## STUDY MATERIAL

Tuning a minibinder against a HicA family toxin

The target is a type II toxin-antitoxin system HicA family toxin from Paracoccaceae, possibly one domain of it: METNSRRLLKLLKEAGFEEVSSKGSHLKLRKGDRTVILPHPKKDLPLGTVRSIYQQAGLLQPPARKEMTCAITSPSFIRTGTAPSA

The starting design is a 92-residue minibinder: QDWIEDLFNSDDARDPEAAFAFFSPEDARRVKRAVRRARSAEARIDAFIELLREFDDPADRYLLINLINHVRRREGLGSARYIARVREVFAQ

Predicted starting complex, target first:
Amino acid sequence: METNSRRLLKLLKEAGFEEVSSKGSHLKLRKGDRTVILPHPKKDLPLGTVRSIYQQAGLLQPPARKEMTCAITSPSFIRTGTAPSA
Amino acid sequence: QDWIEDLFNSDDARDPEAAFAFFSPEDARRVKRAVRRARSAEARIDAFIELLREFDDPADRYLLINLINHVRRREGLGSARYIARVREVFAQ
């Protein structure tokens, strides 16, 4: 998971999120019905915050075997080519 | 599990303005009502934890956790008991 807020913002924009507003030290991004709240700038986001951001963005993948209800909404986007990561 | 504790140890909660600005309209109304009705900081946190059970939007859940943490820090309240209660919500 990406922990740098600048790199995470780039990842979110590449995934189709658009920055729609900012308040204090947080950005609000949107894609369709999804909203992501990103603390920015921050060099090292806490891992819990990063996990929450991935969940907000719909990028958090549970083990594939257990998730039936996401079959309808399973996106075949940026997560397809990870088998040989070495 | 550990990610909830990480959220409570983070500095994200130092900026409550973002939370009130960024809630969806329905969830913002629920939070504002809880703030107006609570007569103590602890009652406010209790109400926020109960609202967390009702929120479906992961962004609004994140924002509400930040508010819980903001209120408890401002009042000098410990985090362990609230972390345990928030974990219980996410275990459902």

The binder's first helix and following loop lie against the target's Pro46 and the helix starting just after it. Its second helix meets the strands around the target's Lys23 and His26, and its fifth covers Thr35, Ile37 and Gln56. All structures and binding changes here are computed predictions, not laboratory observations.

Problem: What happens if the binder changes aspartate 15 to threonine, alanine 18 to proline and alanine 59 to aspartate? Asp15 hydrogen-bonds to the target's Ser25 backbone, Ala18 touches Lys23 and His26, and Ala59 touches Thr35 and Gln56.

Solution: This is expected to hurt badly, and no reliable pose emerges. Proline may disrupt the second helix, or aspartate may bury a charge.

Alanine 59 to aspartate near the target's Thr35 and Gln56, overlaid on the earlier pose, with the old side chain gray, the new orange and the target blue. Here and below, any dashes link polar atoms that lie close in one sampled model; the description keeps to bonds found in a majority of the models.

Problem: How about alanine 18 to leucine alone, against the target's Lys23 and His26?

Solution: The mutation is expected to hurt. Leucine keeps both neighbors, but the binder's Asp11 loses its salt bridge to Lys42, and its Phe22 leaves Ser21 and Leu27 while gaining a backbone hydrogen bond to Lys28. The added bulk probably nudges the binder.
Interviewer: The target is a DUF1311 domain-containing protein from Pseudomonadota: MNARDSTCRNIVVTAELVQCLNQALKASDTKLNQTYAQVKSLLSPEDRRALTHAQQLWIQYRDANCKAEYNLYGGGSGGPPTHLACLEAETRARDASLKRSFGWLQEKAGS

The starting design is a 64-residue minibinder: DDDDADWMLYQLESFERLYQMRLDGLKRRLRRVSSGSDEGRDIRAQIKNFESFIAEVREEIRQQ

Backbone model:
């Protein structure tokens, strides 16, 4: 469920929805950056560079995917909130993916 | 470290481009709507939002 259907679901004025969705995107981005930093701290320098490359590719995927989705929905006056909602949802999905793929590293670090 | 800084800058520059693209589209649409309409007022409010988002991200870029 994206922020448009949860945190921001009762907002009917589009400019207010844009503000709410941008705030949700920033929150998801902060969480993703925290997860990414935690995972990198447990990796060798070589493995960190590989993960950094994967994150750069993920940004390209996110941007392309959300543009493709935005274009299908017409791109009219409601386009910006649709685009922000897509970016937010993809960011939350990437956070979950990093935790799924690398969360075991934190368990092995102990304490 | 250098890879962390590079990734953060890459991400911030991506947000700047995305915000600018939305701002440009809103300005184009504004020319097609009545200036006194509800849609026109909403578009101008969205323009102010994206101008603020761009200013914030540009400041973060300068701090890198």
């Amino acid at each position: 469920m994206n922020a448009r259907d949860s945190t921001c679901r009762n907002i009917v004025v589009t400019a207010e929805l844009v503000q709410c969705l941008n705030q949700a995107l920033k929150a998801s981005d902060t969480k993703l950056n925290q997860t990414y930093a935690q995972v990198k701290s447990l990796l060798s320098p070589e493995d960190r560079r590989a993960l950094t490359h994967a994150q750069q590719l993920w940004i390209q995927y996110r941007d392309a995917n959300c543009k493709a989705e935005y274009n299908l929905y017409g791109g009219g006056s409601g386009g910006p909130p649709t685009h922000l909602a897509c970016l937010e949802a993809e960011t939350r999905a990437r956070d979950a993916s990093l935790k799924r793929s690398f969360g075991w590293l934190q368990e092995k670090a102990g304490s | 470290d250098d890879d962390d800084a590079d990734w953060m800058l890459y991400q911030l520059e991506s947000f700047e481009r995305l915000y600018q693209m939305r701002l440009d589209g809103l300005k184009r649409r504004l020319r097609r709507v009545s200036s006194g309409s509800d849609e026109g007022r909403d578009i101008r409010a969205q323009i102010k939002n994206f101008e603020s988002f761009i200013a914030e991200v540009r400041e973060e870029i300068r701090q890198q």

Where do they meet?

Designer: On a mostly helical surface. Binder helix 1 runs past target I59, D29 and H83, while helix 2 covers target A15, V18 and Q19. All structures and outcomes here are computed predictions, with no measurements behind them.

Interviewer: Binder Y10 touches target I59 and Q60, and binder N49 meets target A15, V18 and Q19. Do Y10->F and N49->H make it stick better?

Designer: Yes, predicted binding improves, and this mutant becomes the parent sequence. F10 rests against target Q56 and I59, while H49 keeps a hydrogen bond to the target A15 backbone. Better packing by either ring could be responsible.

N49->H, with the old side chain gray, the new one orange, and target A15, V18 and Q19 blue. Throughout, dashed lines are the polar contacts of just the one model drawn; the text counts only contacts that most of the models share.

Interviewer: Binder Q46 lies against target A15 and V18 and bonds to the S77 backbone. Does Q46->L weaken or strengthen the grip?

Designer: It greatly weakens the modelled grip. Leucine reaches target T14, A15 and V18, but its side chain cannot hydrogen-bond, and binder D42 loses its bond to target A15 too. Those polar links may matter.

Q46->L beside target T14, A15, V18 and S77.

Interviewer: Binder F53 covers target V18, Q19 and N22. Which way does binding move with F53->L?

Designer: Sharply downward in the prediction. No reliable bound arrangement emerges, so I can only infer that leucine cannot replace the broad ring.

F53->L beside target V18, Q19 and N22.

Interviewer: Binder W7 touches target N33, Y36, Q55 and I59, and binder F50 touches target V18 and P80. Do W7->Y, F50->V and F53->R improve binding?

## YOUR TASK
Reproduce the entries above exactly, starting at their first line and finishing with the line that contains "The target is a type".

## ANSWER
Tuning a minibinder against a HicA family toxin

The target is a type II toxin-antitoxin system HicA family toxin from Paracoccaceae, possibly one domain of it: METNSRRLLKLLKEAGFEEVSSKGSHLKLRKGDRTVILPHPKKDLPLGTVRSIYQQAGLLQPPARKEMTCAITSPSFIRTGTAPSA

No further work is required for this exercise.